WHAT TO DO: Could you please repeat the entries below word for word, with the images left out?

RECORDS SUPPLIED:
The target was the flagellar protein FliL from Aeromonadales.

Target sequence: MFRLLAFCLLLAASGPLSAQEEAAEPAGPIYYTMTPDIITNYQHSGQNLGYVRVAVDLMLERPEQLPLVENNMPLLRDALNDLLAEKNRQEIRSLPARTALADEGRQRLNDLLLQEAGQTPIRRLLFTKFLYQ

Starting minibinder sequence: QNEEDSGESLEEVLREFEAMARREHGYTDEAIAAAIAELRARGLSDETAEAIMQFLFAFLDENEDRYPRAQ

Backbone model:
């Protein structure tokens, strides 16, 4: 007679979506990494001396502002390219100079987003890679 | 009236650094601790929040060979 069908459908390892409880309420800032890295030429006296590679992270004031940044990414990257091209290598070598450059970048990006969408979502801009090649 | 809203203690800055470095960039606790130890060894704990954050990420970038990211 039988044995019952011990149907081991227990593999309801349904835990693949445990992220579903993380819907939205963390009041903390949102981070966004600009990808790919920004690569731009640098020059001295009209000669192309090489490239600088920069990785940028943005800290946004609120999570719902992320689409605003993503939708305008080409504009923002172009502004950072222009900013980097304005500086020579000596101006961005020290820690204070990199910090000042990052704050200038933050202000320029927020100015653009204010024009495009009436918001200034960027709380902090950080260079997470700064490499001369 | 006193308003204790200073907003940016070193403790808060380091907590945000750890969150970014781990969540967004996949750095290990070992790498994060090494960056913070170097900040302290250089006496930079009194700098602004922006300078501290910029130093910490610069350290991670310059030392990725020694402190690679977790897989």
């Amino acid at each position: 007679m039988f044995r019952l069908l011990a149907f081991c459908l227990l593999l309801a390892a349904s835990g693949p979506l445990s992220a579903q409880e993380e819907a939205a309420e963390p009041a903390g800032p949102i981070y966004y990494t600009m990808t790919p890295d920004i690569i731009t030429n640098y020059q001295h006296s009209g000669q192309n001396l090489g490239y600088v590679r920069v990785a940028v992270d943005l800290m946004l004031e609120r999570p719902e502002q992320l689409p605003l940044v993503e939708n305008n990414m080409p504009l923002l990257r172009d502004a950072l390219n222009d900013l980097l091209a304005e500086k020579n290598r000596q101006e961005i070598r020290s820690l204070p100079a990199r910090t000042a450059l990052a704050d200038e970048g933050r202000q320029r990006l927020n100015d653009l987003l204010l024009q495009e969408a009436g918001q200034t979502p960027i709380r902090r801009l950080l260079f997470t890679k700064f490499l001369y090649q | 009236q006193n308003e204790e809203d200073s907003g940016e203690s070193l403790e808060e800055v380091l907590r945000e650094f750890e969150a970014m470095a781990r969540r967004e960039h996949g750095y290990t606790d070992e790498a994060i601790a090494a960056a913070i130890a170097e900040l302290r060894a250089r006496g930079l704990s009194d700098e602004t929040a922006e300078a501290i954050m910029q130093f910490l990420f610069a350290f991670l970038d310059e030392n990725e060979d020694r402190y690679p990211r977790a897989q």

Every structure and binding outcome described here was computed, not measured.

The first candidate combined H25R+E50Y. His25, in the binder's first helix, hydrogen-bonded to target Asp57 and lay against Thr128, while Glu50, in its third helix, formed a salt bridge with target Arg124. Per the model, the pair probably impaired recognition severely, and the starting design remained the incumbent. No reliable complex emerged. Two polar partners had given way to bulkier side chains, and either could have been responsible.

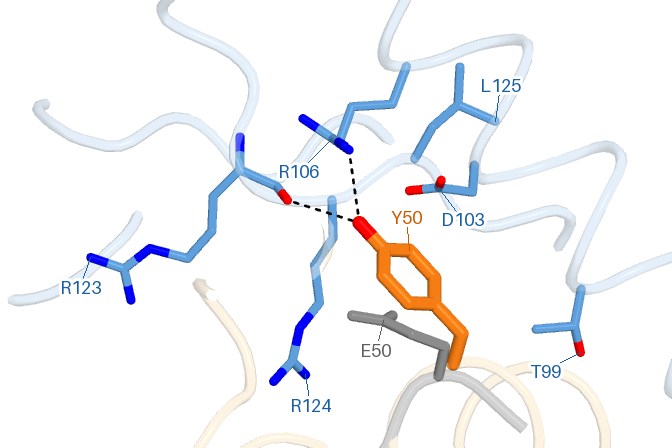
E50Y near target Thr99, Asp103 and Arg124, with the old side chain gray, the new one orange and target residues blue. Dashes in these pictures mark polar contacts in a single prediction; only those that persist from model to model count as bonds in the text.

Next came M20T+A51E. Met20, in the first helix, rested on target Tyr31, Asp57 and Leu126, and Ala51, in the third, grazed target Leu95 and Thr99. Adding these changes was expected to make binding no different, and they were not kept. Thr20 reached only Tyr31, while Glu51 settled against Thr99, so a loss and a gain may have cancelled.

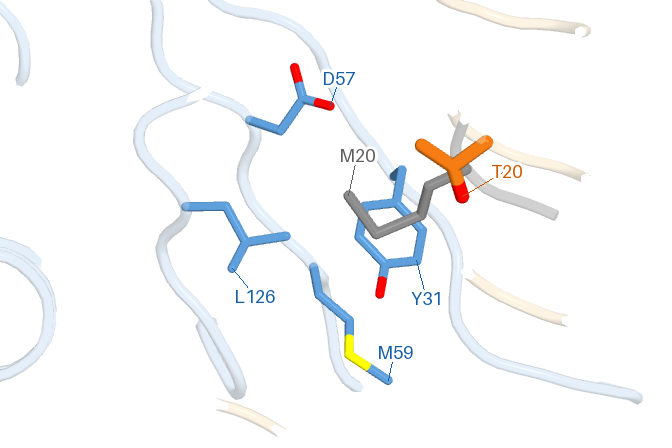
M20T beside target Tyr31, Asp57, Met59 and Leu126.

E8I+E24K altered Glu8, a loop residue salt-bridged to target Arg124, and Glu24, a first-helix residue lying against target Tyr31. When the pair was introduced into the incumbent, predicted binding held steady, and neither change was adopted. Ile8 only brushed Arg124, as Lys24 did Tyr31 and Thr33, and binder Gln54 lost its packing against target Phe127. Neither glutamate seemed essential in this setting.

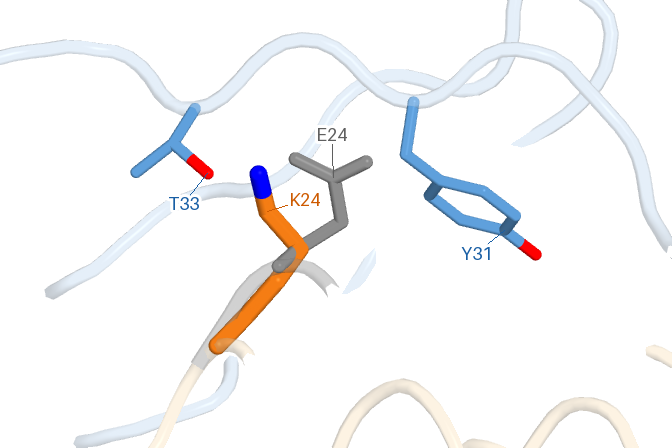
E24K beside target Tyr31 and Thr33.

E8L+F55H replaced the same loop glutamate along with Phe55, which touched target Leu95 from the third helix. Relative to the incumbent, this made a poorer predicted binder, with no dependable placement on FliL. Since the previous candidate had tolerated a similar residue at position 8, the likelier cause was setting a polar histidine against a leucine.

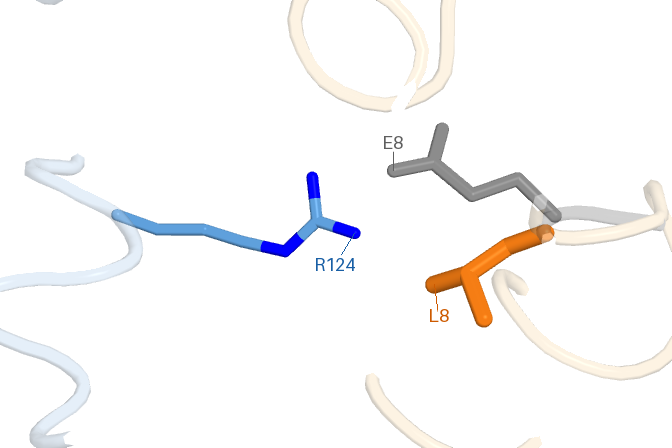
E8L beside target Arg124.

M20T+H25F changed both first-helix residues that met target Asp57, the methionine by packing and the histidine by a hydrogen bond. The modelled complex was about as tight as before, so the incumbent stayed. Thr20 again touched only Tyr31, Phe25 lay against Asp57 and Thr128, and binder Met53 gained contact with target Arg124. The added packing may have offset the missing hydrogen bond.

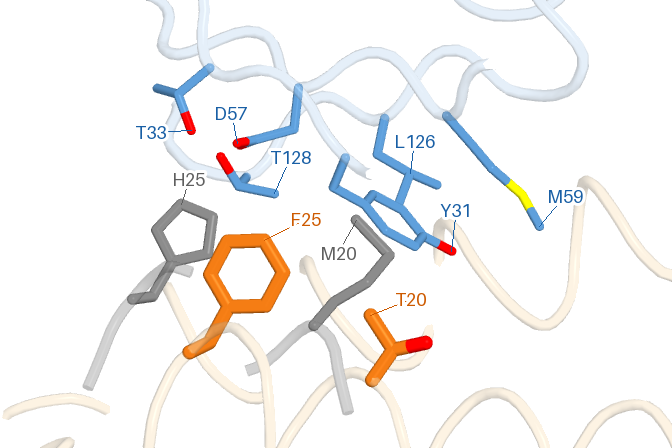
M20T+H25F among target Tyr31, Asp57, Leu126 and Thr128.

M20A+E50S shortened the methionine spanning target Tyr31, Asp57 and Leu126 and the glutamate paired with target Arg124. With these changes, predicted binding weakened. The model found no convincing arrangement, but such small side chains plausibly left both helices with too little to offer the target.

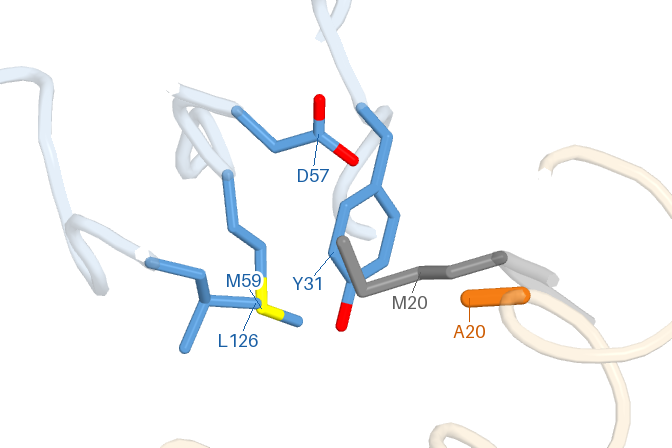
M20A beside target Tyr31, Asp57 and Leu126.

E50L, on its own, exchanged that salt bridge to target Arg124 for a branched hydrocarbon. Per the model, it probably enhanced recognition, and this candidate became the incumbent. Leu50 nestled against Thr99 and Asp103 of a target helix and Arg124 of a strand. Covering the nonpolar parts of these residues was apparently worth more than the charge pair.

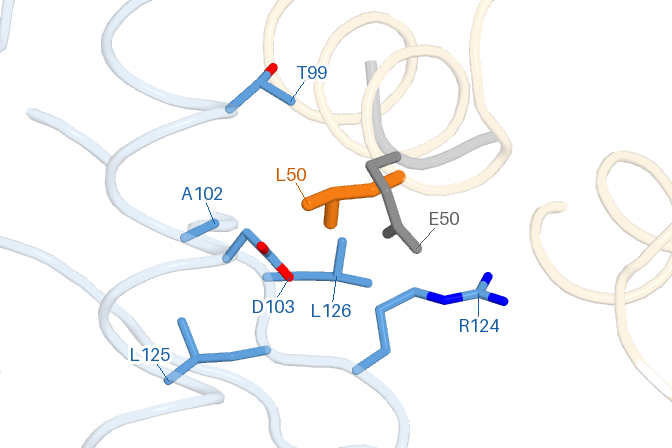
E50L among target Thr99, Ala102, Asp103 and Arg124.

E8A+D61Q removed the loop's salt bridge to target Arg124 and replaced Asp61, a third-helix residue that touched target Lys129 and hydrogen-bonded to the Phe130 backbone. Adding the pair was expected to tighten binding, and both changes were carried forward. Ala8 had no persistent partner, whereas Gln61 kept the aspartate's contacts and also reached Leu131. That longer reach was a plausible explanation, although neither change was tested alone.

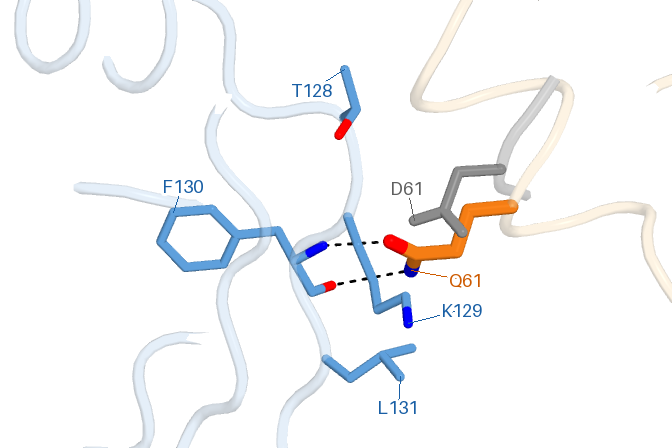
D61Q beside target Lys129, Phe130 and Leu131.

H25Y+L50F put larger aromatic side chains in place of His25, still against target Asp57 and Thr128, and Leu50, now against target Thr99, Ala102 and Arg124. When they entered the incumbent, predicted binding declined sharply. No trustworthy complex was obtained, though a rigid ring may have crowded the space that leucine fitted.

ANSWER SECTION:
The target was the flagellar protein FliL from Aeromonadales.

Target sequence: MFRLLAFCLLLAASGPLSAQEEAAEPAGPIYYTMTPDIITNYQHSGQNLGYVRVAVDLMLERPEQLPLVENNMPLLRDALNDLLAEKNRQEIRSLPARTALADEGRQRLNDLLLQEAGQTPIRRLLFTKFLYQ

Starting minibinder sequence: QNEEDSGESLEEVLREFEAMARREHGYTDEAIAAAIAELRARGLSDETAEAIMQFLFAFLDENEDRYPRAQ

Backbone model:
């Protein structure tokens, strides 16, 4: 007679979506990494001396502002390219100079987003890679 | 009236650094601790929040060979 069908459908390892409880309420800032890295030429006296590679992270004031940044990414990257091209290598070598450059970048990006969408979502801009090649 | 809203203690800055470095960039606790130890060894704990954050990420970038990211 039988044995019952011990149907081991227990593999309801349904835990693949445990992220579903993380819907939205963390009041903390949102981070966004600009990808790919920004690569731009640098020059001295009209000669192309090489490239600088920069990785940028943005800290946004609120999570719902992320689409605003993503939708305008080409504009923002172009502004950072222009900013980097304005500086020579000596101006961005020290820690204070990199910090000042990052704050200038933050202000320029927020100015653009204010024009495009009436918001200034960027709380902090950080260079997470700064490499001369 | 006193308003204790200073907003940016070193403790808060380091907590945000750890969150970014781990969540967004996949750095290990070992790498994060090494960056913070170097900040302290250089006496930079009194700098602004922006300078501290910029130093910490610069350290991670310059030392990725020694402190690679977790897989």
């Amino acid at each position: 007679m039988f044995r019952l069908l011990a149907f081991c459908l227990l593999l309801a390892a349904s835990g693949p979506l445990s992220a579903q409880e993380e819907a939205a309420e963390p009041a903390g800032p949102i981070y966004y990494t600009m990808t790919p890295d920004i690569i731009t030429n640098y020059q001295h006296s009209g000669q192309n001396l090489g490239y600088v590679r920069v990785a940028v992270d943005l800290m946004l004031e609120r999570p719902e502002q992320l689409p605003l940044v993503e939708n305008n990414m080409p504009l923002l990257r172009d502004a950072l390219n222009d900013l980097l091209a304005e500086k020579n290598r000596q101006e961005i070598r020290s820690l204070p100079a990199r910090t000042a450059l990052a704050d200038e970048g933050r202000q320029r990006l927020n100015d653009l987003l204010l024009q495009e969408a009436g918001q200034t979502p960027i709380r902090r801009l950080l260079f997470t890679k700064f490499l001369y090649q | 009236q006193n308003e204790e809203d200073s907003g940016e203690s070193l403790e808060e800055v380091l907590r945000e650094f750890e969150a970014m470095a781990r969540r967004e960039h996949g750095y290990t606790d070992e790498a994060i601790a090494a960056a913070i130890a170097e900040l302290r060894a250089r006496g930079l704990s009194d700098e602004t929040a922006e300078a501290i954050m910029q130093f910490l990420f610069a350290f991670l970038d310059e030392n990725e060979d020694r402190y690679p990211r977790a897989q």

Every structure and binding outcome described here was computed, not measured.

The first candidate combined H25R+E50Y. His25, in the binder's first helix, hydrogen-bonded to target Asp57 and lay against Thr128, while Glu50, in its third helix, formed a salt bridge with target Arg124. Per the model, the pair probably impaired recognition severely, and the starting design remained the incumbent. No reliable complex emerged. Two polar partners had given way to bulkier side chains, and either could have been responsible.

E50Y near target Thr99, Asp103 and Arg124, with the old side chain gray, the new one orange and target residues blue. Dashes in these pictures mark polar contacts in a single prediction; only those that persist from model to model count as bonds in the text.

Next came M20T+A51E. Met20, in the first helix, rested on target Tyr31, Asp57 and Leu126, and Ala51, in the third, grazed target Leu95 and Thr99. Adding these changes was expected to make binding no different, and they were not kept. Thr20 reached only Tyr31, while Glu51 settled against Thr99, so a loss and a gain may have cancelled.

M20T beside target Tyr31, Asp57, Met59 and Leu126.

E8I+E24K altered Glu8, a loop residue salt-bridged to target Arg124, and Glu24, a first-helix residue lying against target Tyr31. When the pair was introduced into the incumbent, predicted binding held steady, and neither change was adopted. Ile8 only brushed Arg124, as Lys24 did Tyr31 and Thr33, and binder Gln54 lost its packing against target Phe127. Neither glutamate seemed essential in this setting.

E24K beside target Tyr31 and Thr33.

E8L+F55H replaced the same loop glutamate along with Phe55, which touched target Leu95 from the third helix. Relative to the incumbent, this made a poorer predicted binder, with no dependable placement on FliL. Since the previous candidate had tolerated a similar residue at position 8, the likelier cause was setting a polar histidine against a leucine.

E8L beside target Arg124.

M20T+H25F changed both first-helix residues that met target Asp57, the methionine by packing and the histidine by a hydrogen bond. The modelled complex was about as tight as before, so the incumbent stayed. Thr20 again touched only Tyr31, Phe25 lay against Asp57 and Thr128, and binder Met53 gained contact with target Arg124. The added packing may have offset the missing hydrogen bond.

M20T+H25F among target Tyr31, Asp57, Leu126 and Thr128.

M20A+E50S shortened the methionine spanning target Tyr31, Asp57 and Leu126 and the glutamate paired with target Arg124. With these changes, predicted binding weakened. The model found no convincing arrangement, but such small side chains plausibly left both helices with too little to offer the target.

M20A beside target Tyr31, Asp57 and Leu126.

E50L, on its own, exchanged that salt bridge to target Arg124 for a branched hydrocarbon. Per the model, it probably enhanced recognition, and this candidate became the incumbent. Leu50 nestled against Thr99 and Asp103 of a target helix and Arg124 of a strand. Covering the nonpolar parts of these residues was apparently worth more than the charge pair.

E50L among target Thr99, Ala102, Asp103 and Arg124.

E8A+D61Q removed the loop's salt bridge to target Arg124 and replaced Asp61, a third-helix residue that touched target Lys129 and hydrogen-bonded to the Phe130 backbone. Adding the pair was expected to tighten binding, and both changes were carried forward. Ala8 had no persistent partner, whereas Gln61 kept the aspartate's contacts and also reached Leu131. That longer reach was a plausible explanation, although neither change was tested alone.

D61Q beside target Lys129, Phe130 and Leu131.

H25Y+L50F put larger aromatic side chains in place of His25, still against target Asp57 and Thr128, and Leu50, now against target Thr99, Ala102 and Arg124. When they entered the incumbent, predicted binding declined sharply. No trustworthy complex was obtained, though a rigid ring may have crowded the space that leucine fitted.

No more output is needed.